-- Records for this exercise follows --

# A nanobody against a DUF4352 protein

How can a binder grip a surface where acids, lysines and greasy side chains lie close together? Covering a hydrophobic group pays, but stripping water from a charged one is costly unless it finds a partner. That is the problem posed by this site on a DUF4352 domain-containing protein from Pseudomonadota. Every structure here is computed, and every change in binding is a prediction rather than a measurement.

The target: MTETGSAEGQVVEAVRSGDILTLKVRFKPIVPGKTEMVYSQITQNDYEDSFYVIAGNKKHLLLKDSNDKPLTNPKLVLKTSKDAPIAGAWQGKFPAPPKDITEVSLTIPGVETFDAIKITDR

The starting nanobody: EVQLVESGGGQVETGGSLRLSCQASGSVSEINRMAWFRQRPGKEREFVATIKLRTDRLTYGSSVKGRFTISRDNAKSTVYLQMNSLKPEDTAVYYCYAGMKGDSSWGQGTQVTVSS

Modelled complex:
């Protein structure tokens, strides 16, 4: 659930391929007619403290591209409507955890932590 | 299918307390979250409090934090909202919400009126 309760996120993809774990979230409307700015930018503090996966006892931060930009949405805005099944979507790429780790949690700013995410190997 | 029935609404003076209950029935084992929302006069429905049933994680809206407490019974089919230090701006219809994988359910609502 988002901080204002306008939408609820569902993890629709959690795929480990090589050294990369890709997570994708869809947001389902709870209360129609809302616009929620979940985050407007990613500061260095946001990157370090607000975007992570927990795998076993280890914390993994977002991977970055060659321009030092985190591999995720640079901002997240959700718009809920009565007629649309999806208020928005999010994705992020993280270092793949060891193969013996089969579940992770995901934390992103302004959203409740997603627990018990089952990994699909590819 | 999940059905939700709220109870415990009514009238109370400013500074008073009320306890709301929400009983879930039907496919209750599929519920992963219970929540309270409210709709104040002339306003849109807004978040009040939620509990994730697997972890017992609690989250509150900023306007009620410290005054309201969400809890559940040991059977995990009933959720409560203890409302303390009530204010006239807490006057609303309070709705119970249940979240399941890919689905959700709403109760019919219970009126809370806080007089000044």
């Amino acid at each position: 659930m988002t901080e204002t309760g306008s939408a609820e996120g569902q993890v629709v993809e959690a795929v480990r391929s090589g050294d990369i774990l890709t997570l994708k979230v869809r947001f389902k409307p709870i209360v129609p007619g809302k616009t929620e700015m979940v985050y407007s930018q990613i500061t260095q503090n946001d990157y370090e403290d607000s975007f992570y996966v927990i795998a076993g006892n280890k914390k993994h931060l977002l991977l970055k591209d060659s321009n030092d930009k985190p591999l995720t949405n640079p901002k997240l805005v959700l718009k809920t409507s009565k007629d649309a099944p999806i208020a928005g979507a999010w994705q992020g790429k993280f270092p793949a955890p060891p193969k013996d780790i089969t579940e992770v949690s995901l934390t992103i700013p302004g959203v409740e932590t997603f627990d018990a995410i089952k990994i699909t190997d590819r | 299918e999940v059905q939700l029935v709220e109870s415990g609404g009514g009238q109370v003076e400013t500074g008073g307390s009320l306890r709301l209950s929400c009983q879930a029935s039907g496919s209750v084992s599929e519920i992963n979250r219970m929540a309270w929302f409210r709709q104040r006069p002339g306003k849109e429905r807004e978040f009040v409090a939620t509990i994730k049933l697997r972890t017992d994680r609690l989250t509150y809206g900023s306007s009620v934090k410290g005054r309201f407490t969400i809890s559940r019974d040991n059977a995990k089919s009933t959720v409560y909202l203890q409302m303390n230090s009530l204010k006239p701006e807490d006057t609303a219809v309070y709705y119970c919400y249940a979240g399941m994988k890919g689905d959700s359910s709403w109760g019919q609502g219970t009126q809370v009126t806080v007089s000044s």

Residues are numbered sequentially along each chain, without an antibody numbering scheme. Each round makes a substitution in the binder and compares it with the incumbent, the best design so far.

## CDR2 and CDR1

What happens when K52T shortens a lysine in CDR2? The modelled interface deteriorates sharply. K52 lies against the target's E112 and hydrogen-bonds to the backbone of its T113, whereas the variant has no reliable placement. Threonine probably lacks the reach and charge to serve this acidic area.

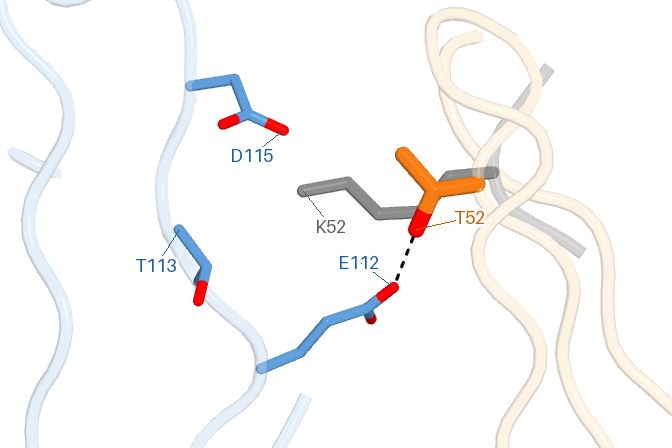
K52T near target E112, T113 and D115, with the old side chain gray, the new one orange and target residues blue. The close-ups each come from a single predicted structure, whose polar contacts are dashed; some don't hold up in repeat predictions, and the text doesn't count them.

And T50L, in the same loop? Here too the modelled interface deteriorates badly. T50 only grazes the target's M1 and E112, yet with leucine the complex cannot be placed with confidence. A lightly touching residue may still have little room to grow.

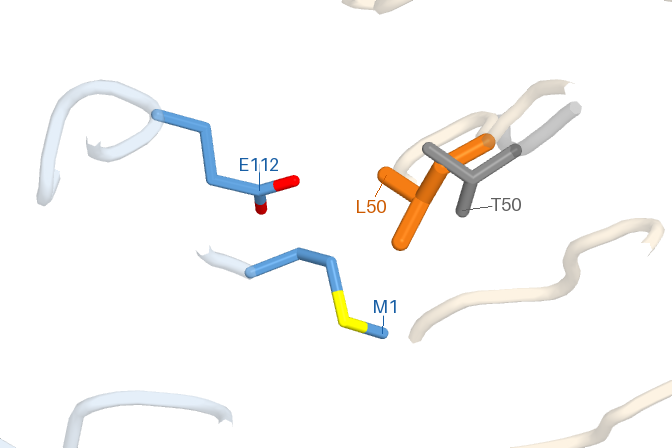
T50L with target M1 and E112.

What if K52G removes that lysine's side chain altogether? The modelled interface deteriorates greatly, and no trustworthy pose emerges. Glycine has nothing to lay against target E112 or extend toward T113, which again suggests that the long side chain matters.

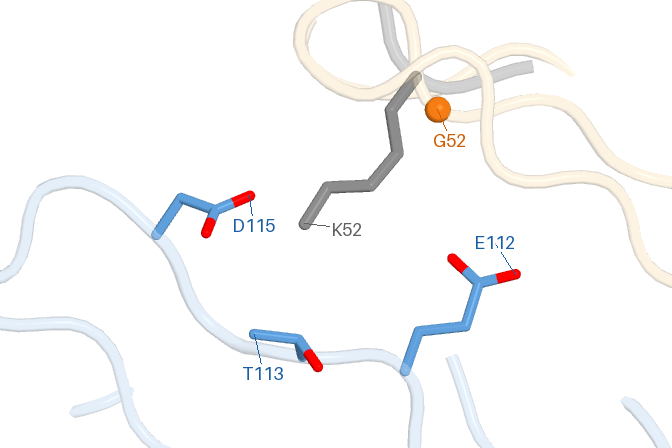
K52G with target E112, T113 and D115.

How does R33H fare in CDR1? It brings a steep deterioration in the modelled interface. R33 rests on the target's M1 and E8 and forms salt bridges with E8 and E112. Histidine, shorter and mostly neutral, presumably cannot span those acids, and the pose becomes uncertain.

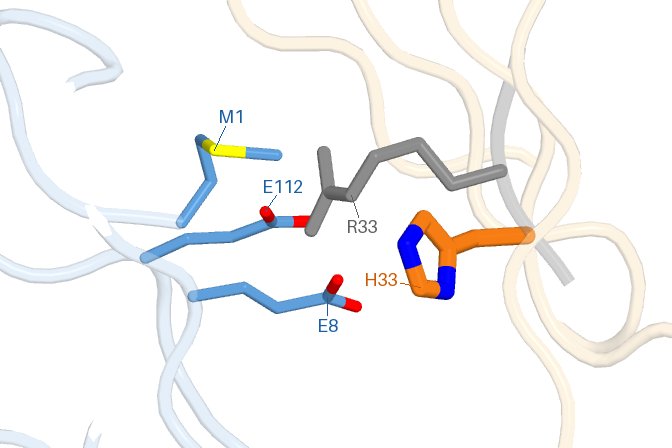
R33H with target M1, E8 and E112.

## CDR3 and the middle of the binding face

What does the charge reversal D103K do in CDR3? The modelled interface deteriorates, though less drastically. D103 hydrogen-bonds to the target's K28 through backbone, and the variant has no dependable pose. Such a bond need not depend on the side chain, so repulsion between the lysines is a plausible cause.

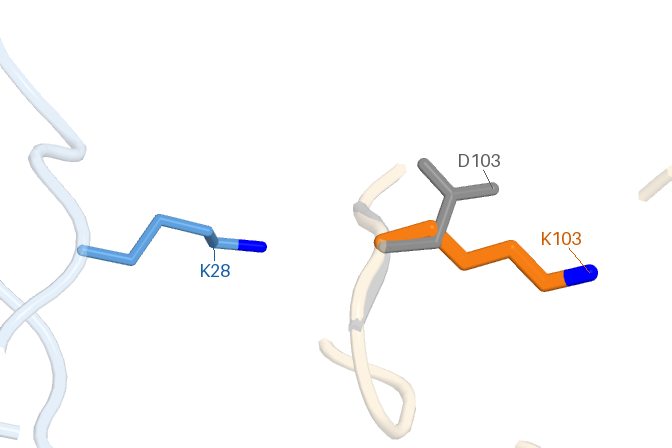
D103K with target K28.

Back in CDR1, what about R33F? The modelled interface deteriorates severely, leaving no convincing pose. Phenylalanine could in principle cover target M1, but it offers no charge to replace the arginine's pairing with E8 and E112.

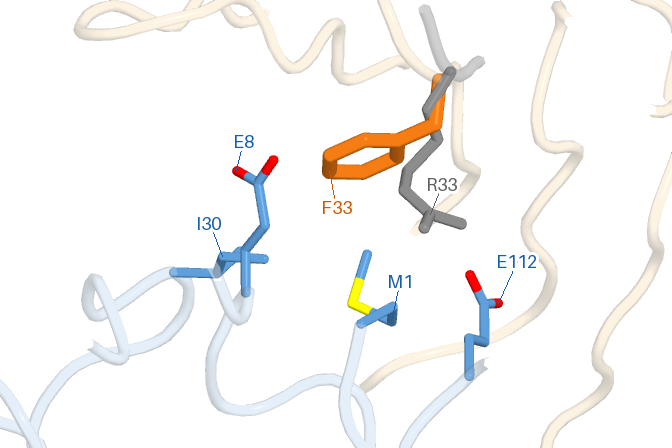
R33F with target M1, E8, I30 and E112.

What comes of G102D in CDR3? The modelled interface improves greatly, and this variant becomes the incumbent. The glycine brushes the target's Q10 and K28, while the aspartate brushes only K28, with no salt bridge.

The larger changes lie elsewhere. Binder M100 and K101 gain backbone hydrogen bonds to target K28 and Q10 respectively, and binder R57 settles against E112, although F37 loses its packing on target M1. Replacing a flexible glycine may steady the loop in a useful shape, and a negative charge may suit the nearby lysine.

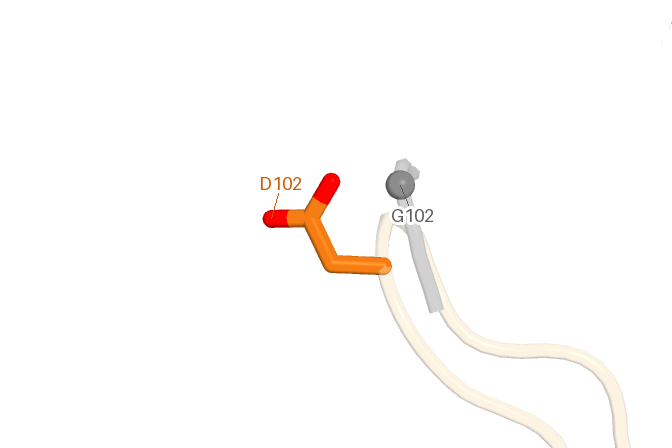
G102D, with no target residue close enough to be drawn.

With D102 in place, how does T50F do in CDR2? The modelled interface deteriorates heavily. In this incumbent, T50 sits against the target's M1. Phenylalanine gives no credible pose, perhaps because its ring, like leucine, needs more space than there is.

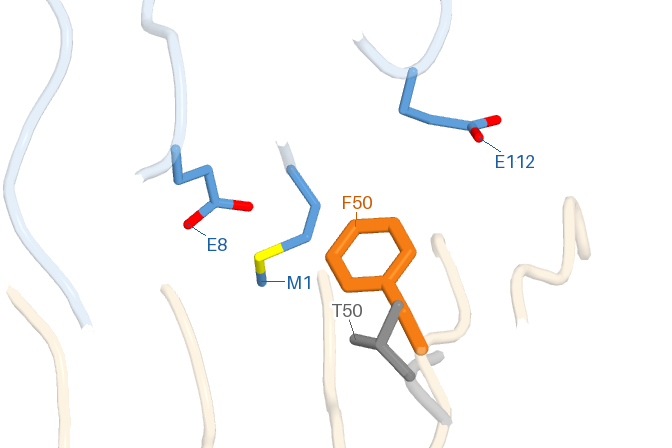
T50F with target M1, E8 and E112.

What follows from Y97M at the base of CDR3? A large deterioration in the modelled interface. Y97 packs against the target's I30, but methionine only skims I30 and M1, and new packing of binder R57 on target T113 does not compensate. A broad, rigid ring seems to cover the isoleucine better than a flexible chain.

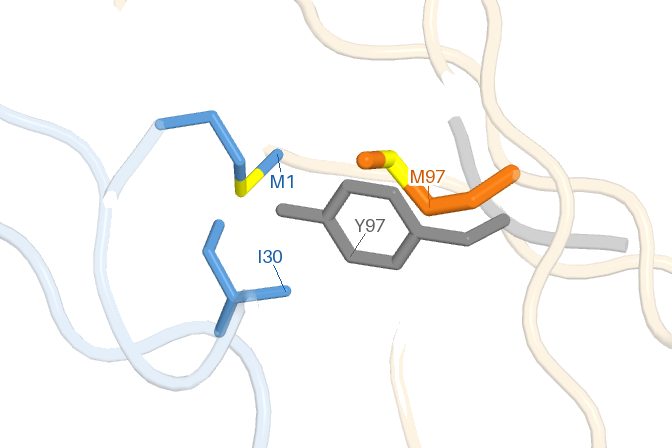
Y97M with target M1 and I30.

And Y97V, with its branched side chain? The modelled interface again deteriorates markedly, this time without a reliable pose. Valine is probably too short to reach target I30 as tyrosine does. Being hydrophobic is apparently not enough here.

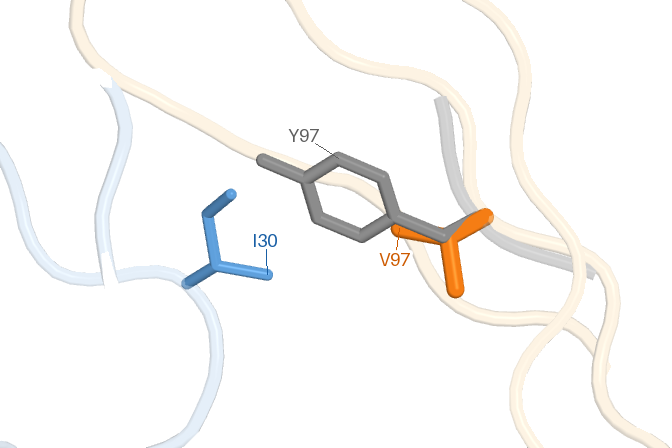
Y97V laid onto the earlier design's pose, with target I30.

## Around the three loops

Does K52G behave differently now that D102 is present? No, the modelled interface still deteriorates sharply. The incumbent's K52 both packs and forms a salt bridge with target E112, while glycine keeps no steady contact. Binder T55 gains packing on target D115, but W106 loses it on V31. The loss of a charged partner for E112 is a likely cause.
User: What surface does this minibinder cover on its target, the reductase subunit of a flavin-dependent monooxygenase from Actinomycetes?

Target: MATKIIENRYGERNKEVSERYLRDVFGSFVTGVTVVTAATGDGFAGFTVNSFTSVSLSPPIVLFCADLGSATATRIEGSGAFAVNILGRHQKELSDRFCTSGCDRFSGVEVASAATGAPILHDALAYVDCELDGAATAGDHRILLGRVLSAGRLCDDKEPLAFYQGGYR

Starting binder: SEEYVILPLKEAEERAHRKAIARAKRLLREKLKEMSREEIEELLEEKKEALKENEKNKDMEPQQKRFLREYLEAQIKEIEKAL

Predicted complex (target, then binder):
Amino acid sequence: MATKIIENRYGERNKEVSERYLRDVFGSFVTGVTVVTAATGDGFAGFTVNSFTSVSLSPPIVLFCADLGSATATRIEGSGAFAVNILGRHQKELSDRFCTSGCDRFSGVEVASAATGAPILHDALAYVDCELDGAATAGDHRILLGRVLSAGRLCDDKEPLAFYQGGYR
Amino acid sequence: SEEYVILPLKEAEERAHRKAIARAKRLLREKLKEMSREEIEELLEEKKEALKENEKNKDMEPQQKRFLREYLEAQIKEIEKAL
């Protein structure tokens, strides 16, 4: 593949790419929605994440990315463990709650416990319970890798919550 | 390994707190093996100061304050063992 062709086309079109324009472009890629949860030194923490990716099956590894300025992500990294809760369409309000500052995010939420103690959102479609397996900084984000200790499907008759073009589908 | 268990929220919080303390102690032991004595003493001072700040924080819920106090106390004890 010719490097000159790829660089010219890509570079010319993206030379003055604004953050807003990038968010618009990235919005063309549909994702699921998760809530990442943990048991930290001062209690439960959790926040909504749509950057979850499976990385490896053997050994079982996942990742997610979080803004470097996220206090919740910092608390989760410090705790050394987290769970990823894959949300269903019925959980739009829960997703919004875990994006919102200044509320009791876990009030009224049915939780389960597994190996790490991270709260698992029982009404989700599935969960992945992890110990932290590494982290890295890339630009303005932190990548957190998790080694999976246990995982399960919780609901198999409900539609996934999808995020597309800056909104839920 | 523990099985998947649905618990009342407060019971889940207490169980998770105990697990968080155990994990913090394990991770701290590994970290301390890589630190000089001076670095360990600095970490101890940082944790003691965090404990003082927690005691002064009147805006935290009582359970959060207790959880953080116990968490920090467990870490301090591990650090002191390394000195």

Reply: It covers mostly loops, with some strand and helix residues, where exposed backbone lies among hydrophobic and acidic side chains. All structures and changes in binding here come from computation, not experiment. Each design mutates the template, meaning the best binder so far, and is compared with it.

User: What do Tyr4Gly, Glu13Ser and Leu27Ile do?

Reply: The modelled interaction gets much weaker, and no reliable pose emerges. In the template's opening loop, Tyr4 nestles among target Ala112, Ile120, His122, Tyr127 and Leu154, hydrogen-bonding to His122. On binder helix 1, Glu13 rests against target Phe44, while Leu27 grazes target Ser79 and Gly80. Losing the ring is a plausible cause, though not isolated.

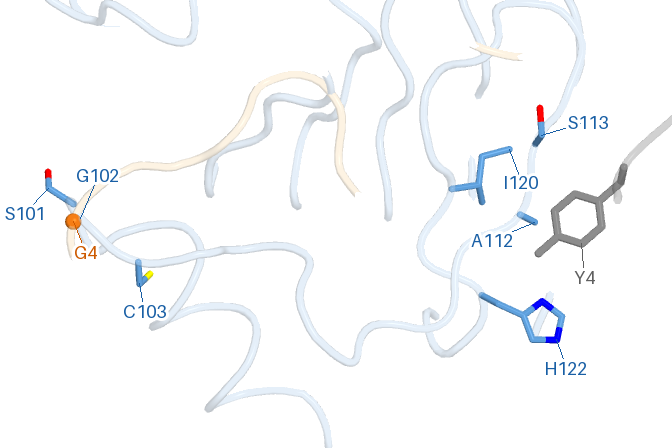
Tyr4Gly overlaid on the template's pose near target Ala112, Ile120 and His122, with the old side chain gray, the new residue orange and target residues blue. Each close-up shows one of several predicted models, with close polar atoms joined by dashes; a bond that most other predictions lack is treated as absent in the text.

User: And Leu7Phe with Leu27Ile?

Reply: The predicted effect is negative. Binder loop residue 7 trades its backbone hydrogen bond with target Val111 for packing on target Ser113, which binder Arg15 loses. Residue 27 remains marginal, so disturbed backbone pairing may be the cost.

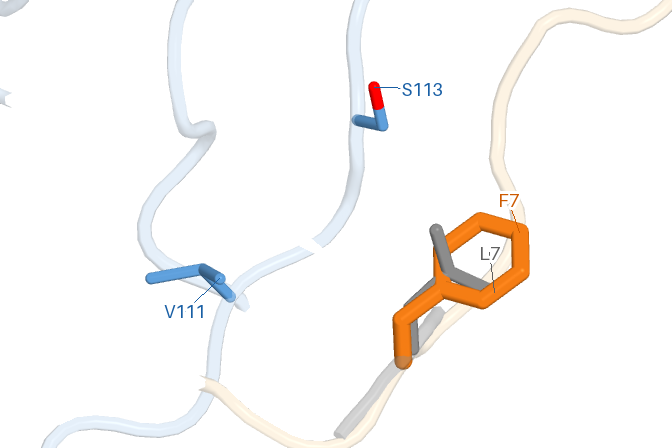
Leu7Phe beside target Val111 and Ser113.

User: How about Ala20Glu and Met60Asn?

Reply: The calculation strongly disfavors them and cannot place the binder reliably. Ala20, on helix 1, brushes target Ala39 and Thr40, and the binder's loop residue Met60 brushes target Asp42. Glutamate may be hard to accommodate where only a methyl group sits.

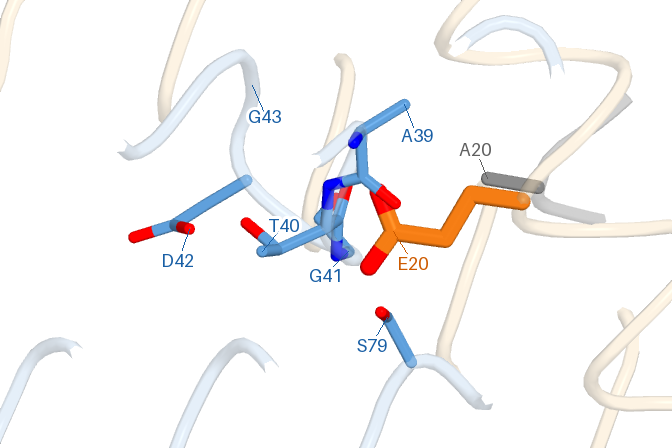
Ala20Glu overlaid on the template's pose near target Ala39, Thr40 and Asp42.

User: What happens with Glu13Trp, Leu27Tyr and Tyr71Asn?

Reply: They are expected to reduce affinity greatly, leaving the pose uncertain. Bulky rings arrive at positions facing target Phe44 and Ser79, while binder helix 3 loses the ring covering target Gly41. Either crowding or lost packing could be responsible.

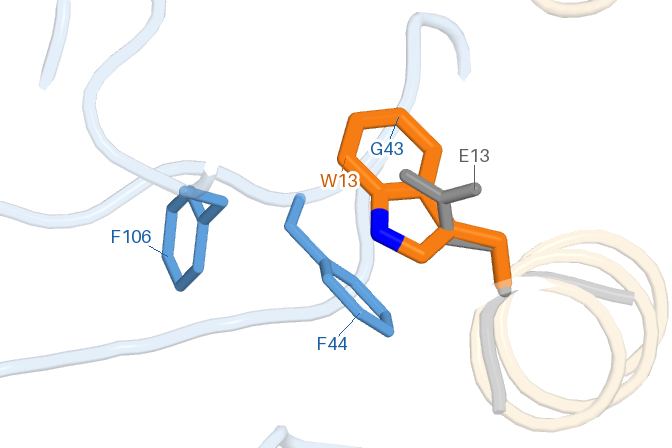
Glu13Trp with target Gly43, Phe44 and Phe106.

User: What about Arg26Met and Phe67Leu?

-- Records for this exercise concluded --

For this exercise, return every line from the data that holds the string "loops".

## Around the three loops
Reply: It covers mostly loops, with some strand and helix residues, where exposed backbone lies among hydrophobic and acidic side chains. All structures and changes in binding here come from computation, not experiment. Each design mutates the template, meaning the best binder so far, and is compared with it.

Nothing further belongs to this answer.